**Records:**
+ + +

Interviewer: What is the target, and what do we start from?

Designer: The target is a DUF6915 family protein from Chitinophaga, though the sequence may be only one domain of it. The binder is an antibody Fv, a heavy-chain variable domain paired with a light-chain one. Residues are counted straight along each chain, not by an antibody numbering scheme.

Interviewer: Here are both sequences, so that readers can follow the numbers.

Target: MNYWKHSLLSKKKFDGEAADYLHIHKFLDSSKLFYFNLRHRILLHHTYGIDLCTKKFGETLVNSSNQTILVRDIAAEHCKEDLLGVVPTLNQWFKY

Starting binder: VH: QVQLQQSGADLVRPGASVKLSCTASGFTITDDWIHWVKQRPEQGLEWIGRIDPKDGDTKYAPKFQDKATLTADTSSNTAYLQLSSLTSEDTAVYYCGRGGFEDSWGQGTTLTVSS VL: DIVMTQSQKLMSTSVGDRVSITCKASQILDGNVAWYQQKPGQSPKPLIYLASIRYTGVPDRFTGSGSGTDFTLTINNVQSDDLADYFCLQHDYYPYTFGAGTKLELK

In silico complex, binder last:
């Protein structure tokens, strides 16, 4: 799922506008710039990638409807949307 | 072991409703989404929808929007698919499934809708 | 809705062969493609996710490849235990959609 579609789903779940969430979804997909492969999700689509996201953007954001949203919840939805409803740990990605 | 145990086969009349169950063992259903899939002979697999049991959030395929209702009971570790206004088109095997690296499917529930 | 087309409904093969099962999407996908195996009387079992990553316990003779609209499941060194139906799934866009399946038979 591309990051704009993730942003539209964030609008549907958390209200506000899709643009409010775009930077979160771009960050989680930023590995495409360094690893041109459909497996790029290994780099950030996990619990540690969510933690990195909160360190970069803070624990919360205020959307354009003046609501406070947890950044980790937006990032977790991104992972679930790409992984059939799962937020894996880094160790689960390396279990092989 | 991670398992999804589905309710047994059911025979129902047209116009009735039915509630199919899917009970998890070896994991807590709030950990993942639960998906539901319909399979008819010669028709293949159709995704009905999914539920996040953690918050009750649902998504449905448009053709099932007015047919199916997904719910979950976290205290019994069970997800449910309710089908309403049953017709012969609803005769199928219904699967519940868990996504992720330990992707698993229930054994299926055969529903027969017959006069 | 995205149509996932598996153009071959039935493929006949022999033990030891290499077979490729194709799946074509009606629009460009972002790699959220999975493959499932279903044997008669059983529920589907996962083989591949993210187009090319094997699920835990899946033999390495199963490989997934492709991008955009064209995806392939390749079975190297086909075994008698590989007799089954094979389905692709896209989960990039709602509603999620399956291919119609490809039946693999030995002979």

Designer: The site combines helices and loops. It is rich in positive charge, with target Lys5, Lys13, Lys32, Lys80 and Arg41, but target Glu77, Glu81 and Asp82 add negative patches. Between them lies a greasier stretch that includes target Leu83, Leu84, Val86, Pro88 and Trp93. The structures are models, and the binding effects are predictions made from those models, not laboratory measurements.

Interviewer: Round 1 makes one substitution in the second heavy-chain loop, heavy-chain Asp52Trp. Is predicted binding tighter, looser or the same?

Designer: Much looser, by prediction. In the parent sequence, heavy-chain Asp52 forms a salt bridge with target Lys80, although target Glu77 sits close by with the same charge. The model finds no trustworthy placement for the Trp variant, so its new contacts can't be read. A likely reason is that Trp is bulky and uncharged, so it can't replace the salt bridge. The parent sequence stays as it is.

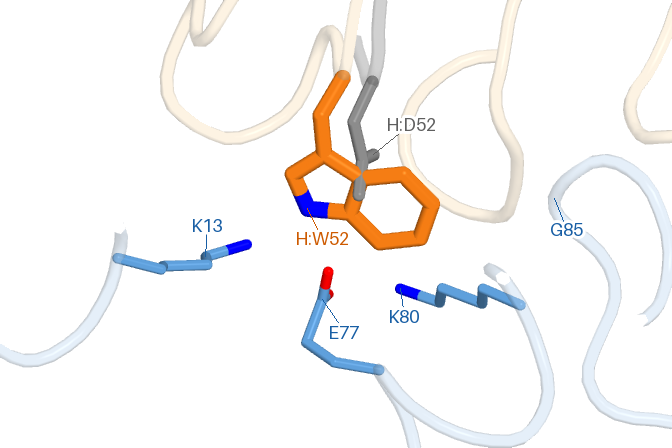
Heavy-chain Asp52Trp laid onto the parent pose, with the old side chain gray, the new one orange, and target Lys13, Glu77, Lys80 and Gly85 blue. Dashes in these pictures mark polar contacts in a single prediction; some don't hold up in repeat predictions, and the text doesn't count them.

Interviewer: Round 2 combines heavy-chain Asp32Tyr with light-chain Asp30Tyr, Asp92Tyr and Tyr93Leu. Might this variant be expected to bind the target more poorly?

+ + +

**How to complete this task:**
Please copy out each line of the material that contains the string "light".

**Written answer:**
Designer: The target is a DUF6915 family protein from Chitinophaga, though the sequence may be only one domain of it. The binder is an antibody Fv, a heavy-chain variable domain paired with a light-chain one. Residues are counted straight along each chain, not by an antibody numbering scheme.
Interviewer: Round 2 combines heavy-chain Asp32Tyr with light-chain Asp30Tyr, Asp92Tyr and Tyr93Leu. Might this variant be expected to bind the target more poorly?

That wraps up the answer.